Suhasa Kodandaramaiah Awarded NIH Grant for Recording Neural Activity
The NIH National Institute of Neurological Disorders and Stroke awarded $1.8 million to professors Suhasa Kodandaramaiah and Tim Ebner (Neuroscience) to develop better cranial exoskeletons for recording neural activity in mice. Their project, "Robot assisted brain-wide neural recordings and comprehensive behavioral monitoring in freely behaving mice," has the potential to reveal how brain-wide neural circuit computations are involved in everything from simple decision making to more complex cognitive tasks.
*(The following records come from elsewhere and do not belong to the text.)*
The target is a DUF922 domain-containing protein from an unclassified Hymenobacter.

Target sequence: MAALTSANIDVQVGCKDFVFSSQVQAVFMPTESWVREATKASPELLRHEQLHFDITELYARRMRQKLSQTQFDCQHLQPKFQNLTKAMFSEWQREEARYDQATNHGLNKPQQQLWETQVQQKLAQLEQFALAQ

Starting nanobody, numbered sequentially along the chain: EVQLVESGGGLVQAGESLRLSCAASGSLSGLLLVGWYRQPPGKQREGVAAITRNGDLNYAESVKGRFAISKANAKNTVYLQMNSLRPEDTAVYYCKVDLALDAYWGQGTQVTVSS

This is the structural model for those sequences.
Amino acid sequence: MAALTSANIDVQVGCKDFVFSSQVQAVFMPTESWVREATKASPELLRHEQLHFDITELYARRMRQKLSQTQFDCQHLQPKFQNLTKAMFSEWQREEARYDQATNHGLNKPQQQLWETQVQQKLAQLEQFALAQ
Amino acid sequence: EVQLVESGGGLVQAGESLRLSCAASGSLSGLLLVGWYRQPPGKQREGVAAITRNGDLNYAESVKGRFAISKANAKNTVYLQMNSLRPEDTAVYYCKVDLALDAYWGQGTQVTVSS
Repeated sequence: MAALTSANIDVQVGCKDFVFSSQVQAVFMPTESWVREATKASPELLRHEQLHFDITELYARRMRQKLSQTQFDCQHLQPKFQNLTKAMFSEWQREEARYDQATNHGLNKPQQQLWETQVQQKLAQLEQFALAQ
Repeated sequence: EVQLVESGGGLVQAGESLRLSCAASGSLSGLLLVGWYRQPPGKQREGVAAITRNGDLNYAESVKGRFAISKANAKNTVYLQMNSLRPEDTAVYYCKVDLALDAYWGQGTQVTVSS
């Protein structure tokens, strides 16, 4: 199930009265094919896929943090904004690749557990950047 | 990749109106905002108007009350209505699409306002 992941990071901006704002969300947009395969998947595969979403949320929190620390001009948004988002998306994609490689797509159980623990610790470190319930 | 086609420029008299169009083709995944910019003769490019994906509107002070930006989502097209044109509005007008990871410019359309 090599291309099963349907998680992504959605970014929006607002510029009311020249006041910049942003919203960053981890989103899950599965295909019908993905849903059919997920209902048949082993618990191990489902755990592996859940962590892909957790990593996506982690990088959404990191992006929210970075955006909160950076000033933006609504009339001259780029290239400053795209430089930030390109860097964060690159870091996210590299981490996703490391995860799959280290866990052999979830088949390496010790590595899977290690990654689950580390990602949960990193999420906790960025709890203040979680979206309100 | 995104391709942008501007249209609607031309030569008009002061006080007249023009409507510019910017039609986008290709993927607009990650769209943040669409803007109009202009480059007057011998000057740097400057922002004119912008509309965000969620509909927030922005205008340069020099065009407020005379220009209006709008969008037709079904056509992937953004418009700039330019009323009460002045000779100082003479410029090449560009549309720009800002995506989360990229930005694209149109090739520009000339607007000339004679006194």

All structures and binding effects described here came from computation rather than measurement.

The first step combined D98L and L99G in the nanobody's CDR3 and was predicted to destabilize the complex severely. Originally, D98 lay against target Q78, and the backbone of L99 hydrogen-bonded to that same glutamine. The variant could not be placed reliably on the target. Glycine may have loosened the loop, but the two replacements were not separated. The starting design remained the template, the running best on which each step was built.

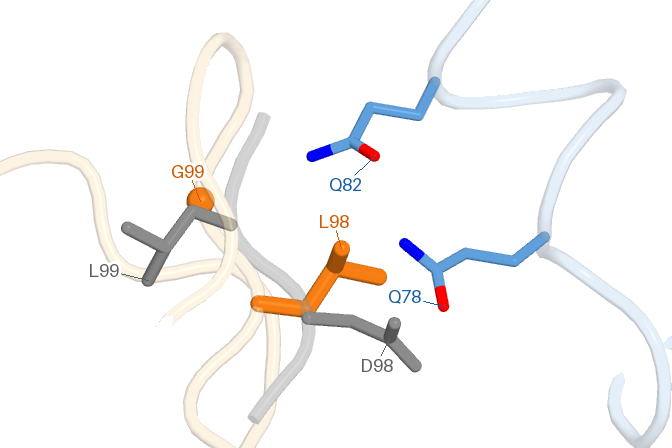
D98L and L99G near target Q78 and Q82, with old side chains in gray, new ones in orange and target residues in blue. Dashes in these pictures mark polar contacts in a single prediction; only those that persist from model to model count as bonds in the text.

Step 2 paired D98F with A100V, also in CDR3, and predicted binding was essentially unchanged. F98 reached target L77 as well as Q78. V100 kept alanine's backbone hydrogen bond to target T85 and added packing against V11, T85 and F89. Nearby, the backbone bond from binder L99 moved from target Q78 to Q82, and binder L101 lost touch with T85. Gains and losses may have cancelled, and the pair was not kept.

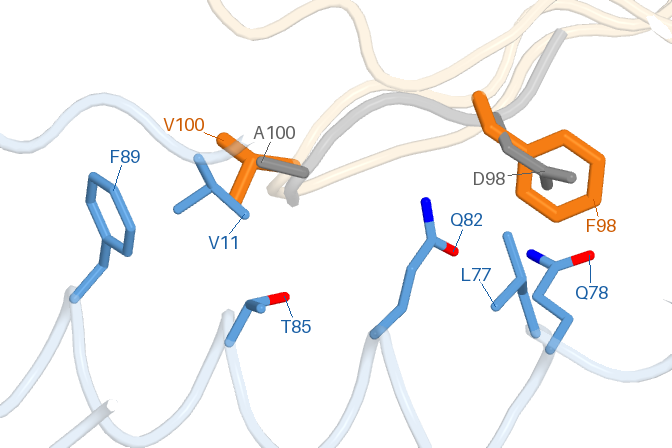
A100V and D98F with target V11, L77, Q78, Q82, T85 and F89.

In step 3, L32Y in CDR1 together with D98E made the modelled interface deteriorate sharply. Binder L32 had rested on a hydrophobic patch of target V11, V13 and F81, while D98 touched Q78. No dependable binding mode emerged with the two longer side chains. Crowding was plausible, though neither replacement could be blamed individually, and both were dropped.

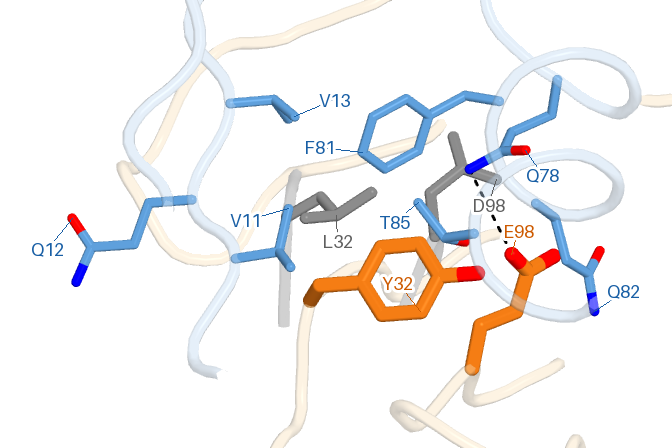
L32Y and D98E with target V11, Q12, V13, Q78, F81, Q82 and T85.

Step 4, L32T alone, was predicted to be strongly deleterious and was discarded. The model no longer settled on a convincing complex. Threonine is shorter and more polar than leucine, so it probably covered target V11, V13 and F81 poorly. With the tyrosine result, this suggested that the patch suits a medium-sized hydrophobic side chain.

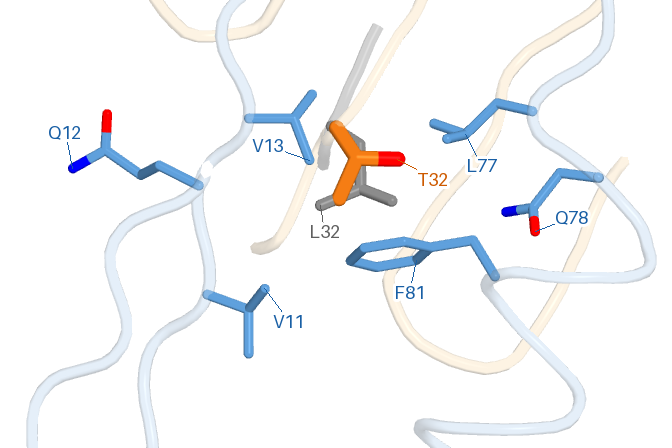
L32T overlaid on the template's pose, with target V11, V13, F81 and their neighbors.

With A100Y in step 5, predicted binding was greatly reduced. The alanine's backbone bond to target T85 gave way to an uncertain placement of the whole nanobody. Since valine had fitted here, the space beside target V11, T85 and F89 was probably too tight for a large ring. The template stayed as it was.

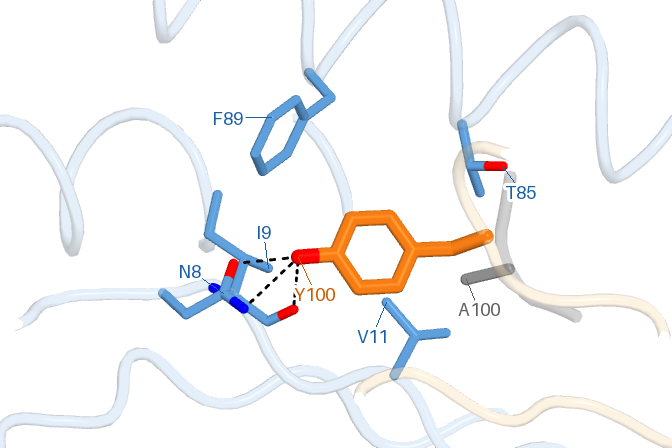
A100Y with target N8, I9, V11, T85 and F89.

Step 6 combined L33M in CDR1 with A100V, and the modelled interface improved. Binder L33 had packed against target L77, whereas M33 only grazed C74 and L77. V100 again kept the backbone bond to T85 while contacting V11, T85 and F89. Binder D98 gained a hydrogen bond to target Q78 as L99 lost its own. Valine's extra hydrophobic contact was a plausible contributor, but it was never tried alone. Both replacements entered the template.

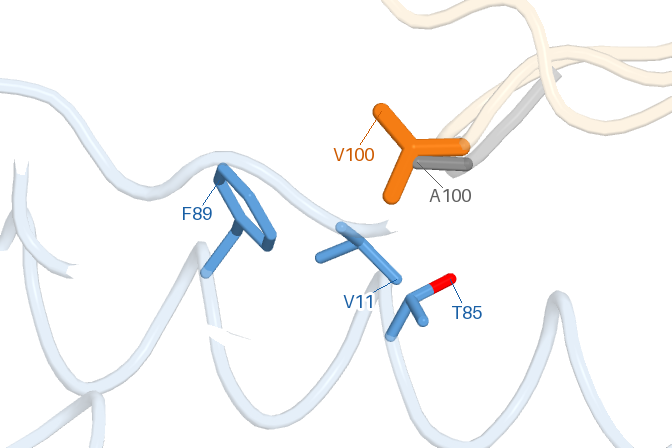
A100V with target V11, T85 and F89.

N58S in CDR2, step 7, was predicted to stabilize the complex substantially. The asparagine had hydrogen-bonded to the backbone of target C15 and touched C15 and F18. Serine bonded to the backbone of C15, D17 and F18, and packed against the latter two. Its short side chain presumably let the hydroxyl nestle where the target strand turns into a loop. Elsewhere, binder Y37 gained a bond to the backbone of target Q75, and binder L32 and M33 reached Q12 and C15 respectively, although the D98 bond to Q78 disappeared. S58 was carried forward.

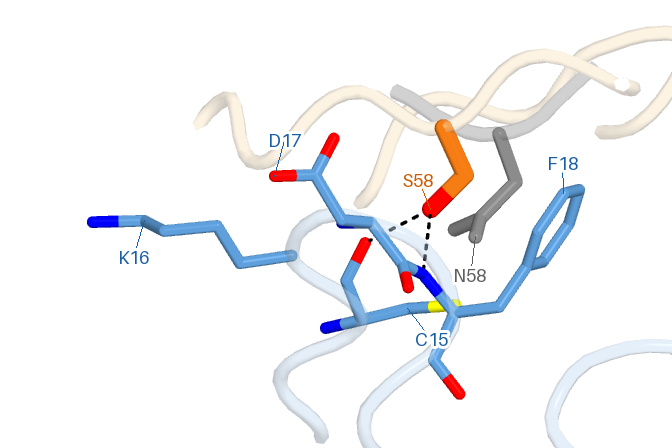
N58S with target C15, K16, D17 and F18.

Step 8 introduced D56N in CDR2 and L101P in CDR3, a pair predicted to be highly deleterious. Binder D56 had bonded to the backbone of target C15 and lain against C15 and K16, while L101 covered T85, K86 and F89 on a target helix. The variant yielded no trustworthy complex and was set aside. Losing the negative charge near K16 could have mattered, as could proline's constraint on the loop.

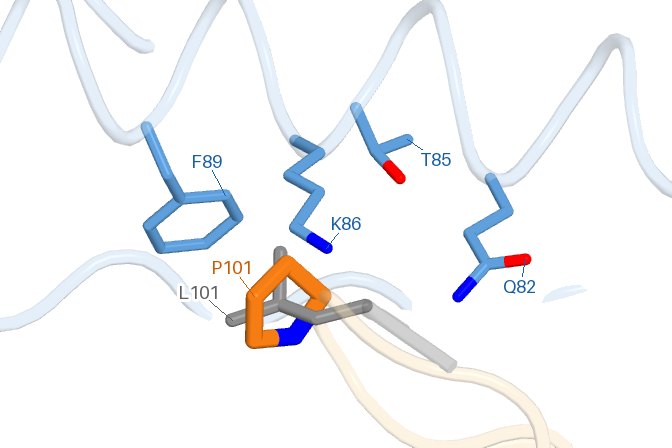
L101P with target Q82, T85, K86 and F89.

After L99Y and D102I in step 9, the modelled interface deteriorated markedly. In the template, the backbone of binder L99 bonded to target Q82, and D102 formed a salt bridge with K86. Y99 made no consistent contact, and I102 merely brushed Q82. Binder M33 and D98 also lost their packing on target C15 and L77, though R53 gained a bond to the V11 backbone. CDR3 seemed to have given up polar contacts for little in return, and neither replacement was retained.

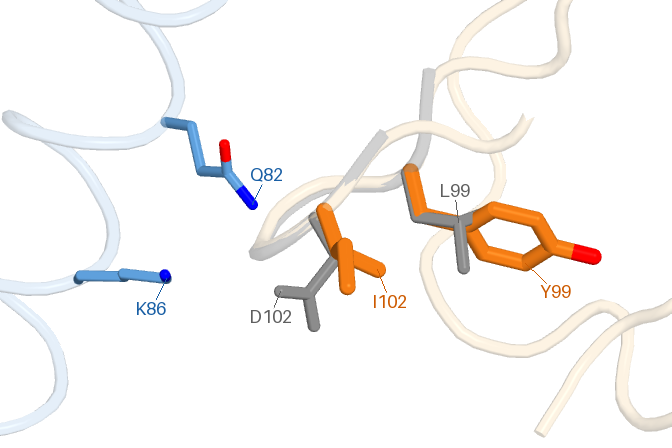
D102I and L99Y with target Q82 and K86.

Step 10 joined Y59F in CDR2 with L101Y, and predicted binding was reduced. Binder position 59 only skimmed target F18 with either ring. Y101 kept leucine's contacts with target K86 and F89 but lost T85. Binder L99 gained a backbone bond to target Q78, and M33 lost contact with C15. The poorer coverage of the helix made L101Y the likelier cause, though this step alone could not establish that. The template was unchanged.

Being able to better track and understand these computations will allow for better treatment of a wide variety of neurological diseases including Parkinson's, Alzheimers, and dementia — all diseases where such neural computations are disrupted.
Currently available technologies for recording neural activity in freely behaving animals suffer reduced performance from miniaturization. The team aims to engineer a cranial exoskeleton that attaches to the animal’s head and is capable of maneuvering neural recording hardware weighing orders of magnitude more than the animal subject, in 6 degrees of freedom in response to an animal’s movements. The cranial exoskeleton will reveal the mechanisms by which neural computations function normally to produce complex behaviors and how those computations go awry in neurological and neuropsychiatric diseases.
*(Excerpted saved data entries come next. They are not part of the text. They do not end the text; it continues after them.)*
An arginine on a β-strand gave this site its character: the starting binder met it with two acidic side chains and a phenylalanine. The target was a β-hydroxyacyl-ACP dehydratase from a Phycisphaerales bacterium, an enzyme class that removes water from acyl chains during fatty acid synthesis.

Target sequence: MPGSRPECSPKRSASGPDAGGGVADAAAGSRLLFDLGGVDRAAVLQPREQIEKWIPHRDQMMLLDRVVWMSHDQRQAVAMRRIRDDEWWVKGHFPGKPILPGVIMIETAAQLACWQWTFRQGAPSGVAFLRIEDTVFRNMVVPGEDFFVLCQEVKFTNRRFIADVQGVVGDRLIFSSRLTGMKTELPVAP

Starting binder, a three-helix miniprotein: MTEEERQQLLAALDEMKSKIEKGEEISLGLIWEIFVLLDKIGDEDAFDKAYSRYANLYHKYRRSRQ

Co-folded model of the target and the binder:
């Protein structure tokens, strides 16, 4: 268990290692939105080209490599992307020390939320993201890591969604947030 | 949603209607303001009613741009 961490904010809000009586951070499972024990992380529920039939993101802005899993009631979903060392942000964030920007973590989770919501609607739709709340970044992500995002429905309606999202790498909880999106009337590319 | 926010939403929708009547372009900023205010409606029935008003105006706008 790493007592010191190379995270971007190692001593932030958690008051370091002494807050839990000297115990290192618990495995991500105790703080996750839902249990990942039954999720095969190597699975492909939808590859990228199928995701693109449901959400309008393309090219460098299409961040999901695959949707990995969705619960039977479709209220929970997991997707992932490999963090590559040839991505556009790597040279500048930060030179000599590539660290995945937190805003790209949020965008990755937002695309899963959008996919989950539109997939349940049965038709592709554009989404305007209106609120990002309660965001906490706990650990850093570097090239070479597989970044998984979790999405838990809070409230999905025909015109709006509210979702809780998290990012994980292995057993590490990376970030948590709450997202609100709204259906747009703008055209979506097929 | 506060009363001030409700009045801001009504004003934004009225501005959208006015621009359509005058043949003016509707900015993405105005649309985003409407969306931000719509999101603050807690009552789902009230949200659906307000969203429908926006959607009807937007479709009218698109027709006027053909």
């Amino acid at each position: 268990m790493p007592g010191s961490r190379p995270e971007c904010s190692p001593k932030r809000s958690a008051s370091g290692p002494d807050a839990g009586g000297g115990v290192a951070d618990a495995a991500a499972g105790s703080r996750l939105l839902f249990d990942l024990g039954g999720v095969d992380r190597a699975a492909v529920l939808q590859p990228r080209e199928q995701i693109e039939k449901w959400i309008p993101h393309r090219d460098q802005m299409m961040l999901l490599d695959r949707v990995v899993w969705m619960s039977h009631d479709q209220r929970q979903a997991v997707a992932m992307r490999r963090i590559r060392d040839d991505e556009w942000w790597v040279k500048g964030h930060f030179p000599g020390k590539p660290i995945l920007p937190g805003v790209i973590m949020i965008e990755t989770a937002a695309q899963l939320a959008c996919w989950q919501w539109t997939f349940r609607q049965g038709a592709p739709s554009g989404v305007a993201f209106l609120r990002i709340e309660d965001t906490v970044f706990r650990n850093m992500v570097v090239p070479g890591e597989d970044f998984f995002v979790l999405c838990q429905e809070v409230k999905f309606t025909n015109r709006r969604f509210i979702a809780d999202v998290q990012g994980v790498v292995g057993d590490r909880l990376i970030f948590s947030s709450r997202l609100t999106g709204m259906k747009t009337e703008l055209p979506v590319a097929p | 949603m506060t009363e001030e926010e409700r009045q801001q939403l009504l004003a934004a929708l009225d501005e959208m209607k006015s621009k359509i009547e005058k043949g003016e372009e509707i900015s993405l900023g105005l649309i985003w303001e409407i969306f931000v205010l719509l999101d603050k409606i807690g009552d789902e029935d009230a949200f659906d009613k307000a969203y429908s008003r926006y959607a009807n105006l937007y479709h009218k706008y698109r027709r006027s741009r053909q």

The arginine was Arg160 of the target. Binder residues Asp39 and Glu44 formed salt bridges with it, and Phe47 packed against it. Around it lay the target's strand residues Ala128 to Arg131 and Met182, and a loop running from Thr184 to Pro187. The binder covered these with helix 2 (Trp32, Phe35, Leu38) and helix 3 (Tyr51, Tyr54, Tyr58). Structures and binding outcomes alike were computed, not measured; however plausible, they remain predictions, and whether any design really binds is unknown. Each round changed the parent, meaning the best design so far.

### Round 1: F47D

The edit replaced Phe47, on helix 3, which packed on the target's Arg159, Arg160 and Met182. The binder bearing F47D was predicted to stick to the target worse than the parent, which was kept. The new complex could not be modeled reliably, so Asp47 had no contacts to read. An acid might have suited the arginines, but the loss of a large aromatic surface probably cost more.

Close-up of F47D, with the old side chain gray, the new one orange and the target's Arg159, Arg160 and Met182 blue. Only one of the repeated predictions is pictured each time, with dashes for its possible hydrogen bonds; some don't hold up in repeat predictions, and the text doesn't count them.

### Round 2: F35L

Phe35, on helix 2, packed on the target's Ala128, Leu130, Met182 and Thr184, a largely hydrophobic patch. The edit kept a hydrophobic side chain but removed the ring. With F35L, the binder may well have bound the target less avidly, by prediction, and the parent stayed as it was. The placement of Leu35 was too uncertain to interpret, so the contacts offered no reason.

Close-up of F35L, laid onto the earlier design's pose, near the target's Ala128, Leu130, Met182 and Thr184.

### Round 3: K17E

The project will be led by ME postdoc James Hope, working with graduate students Pin-Hao Cheng and Travis Beckerle, along with researcher Zoey Viavattine.
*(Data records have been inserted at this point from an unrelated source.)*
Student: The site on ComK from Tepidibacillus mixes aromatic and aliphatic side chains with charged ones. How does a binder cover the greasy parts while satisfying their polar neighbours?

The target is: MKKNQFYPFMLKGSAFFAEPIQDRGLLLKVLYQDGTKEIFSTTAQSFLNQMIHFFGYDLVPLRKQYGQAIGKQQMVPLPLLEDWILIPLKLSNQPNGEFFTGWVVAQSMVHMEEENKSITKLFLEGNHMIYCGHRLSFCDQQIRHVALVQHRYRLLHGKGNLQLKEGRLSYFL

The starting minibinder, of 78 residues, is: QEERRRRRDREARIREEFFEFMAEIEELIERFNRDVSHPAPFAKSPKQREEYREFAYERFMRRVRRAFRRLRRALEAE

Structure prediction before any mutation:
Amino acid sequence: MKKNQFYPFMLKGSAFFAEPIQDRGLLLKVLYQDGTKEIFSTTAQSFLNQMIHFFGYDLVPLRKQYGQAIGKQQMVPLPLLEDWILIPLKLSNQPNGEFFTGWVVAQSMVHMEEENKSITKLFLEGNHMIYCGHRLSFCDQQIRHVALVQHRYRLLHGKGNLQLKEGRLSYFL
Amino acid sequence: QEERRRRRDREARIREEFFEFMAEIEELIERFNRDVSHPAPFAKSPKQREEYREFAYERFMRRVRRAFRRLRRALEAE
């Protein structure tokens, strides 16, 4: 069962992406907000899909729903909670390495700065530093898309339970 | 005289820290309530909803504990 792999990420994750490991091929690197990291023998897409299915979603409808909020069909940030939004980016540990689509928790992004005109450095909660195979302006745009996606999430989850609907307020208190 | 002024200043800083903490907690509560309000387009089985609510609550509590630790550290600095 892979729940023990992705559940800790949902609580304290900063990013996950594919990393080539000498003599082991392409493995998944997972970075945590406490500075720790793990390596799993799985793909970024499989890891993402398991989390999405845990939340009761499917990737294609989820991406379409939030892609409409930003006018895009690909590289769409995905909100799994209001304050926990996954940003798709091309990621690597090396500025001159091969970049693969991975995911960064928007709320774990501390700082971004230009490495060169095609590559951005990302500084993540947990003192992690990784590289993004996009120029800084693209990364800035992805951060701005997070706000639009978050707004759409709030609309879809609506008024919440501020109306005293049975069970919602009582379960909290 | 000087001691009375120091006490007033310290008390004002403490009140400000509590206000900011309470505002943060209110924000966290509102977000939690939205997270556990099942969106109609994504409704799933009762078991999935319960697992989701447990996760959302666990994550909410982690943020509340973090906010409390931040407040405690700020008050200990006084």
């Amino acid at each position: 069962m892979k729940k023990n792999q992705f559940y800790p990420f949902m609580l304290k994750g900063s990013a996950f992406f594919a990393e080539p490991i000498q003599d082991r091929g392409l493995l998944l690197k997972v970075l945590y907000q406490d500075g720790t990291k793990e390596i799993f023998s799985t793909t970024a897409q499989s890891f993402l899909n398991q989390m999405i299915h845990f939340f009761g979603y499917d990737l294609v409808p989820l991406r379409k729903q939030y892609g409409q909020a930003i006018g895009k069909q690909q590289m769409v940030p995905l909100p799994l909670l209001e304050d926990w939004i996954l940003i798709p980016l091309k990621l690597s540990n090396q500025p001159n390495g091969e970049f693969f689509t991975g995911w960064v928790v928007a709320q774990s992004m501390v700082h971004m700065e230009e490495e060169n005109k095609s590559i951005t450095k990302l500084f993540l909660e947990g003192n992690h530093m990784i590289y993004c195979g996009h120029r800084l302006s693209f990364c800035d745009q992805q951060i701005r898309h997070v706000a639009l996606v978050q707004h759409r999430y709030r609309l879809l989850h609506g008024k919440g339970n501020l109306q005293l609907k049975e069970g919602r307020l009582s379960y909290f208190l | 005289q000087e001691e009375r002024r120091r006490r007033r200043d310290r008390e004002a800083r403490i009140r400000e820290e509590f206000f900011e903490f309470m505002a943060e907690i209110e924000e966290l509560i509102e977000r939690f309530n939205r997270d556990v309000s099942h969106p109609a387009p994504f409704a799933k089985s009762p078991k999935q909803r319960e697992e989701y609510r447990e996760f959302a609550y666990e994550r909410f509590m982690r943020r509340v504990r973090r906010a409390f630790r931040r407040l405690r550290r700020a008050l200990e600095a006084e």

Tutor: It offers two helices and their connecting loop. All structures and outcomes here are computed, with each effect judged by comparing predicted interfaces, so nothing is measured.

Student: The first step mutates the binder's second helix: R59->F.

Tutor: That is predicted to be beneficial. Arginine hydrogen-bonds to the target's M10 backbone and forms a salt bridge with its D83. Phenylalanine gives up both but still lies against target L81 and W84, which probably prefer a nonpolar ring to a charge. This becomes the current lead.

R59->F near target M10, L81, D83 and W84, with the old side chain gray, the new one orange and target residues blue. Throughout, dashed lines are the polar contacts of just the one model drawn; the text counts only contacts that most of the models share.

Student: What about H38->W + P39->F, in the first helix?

Drs. Ebner and Kodandaramaiah lead the Imaging Cells During Behavior core within the University of Minnesota's Center for Neural Circuits in Addiction. Their core is already assisting researchers at the UMN offering offers a range of imaging modalities to monitor brain activity in behaving animals across a range of spatial and temporal scales including: fiber photometry, head-mounted miniature microscopes (“miniscopes”) and novel wide field-of-view optical imaging during behavior at both the mesoscopic and cellular levels.